The complete disclosures of all patents, patent documents, and publications cited herein are incorporated by reference in their entirety. U.S. Patent Application Ser. No. entitled
Fischer-Tropsch Processes Using Catalysts on Mesoporous Supports, filed concurrently herewith on
August 18, 1999, and U.S. Patent Application No. , entitled Fischer-Tropsch Processes Using Xerogel and Aerogel Catalysts By Destabilizing Aqueous Colloids, filed concurrently herewith on August 18, 1999, are hereby incorporated herein by reference in their entirety.

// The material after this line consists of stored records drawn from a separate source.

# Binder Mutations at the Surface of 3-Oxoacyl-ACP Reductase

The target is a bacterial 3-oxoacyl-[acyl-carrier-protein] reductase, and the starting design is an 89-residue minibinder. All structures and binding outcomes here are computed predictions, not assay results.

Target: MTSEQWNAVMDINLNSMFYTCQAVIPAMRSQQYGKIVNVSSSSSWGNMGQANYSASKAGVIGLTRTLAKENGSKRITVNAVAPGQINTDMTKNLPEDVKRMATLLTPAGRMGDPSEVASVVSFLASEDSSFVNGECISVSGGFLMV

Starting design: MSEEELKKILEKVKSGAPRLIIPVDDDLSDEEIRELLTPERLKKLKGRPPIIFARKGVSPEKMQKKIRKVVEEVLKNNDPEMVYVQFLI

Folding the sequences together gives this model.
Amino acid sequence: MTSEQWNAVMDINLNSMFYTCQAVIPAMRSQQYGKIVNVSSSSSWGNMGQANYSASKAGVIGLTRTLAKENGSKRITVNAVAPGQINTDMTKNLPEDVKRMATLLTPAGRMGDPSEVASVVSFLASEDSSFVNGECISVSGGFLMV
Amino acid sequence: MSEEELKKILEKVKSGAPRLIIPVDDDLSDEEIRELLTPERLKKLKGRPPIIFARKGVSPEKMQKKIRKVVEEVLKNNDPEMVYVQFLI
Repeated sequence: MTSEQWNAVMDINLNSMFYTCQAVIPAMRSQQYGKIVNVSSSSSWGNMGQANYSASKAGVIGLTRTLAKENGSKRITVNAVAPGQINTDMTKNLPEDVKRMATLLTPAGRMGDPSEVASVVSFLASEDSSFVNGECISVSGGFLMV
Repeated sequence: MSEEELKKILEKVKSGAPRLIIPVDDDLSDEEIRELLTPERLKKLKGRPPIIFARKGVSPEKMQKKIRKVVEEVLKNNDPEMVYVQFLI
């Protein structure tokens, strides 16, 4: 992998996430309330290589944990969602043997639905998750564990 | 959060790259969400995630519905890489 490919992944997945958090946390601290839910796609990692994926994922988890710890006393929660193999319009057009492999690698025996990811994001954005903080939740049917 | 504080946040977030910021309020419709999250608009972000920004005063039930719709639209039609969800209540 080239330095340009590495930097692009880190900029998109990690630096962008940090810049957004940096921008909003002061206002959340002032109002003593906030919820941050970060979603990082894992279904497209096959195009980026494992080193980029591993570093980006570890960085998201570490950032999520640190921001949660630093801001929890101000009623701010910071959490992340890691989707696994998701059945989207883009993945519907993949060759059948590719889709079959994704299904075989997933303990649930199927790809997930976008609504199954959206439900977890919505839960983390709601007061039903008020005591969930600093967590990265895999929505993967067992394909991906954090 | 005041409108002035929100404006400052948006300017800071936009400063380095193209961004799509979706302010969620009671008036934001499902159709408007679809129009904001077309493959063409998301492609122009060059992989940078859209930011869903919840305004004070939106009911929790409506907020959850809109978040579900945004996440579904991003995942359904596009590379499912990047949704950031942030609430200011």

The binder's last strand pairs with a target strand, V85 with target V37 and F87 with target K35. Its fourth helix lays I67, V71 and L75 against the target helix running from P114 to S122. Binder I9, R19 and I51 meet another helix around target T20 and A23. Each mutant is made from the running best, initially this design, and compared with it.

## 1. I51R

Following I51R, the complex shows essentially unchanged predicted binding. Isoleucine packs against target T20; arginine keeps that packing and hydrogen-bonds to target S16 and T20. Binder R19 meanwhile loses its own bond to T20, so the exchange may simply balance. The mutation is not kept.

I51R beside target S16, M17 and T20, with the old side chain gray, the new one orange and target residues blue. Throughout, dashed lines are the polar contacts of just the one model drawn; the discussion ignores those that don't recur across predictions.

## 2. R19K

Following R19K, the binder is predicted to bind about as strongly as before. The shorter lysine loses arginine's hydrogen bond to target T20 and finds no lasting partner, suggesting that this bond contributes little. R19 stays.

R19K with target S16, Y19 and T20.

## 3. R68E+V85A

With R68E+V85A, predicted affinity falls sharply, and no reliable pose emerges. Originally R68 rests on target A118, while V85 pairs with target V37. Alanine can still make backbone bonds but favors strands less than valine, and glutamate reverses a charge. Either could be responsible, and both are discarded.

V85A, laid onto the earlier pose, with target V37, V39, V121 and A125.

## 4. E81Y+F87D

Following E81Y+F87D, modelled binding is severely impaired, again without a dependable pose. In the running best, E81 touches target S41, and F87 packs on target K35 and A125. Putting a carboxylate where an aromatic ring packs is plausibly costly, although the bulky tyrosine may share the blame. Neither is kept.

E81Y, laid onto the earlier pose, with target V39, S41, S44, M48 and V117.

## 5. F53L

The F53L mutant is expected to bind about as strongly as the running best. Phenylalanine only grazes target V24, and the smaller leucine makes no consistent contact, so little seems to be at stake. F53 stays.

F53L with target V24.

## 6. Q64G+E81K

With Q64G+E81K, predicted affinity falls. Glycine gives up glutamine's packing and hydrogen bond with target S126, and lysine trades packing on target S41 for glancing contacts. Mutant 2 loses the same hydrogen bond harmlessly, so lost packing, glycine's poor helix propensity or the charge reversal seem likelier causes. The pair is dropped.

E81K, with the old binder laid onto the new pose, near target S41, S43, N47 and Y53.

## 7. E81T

U.S. Patent Application No. 09/314,921, entitled Fischer-Tropsch Processes and Catalysts
Using Fluorided Supports, filed May 19, 1999, U.S. Patent Application No. 09/314,920, entitled Fischer-Tropsch Processes and Catalysts Using Fluorided Alumina Supports, filed May 19, 1999, and
U.S. Patent Application No. 09/314,811, entitled Fischer-Tropsch Processes and Catalysts With
Promoters, filed May 19, 1999, are hereby incorporated herein by reference in their entirety.
The foregoing detailed description and examples have been given for clarity of understanding only. No unnecessary limitations are to be understood therefrom. The invention is not limited to the exact details shown and described, for variations obvious to one skilled in the art will be included within the invention by the claims.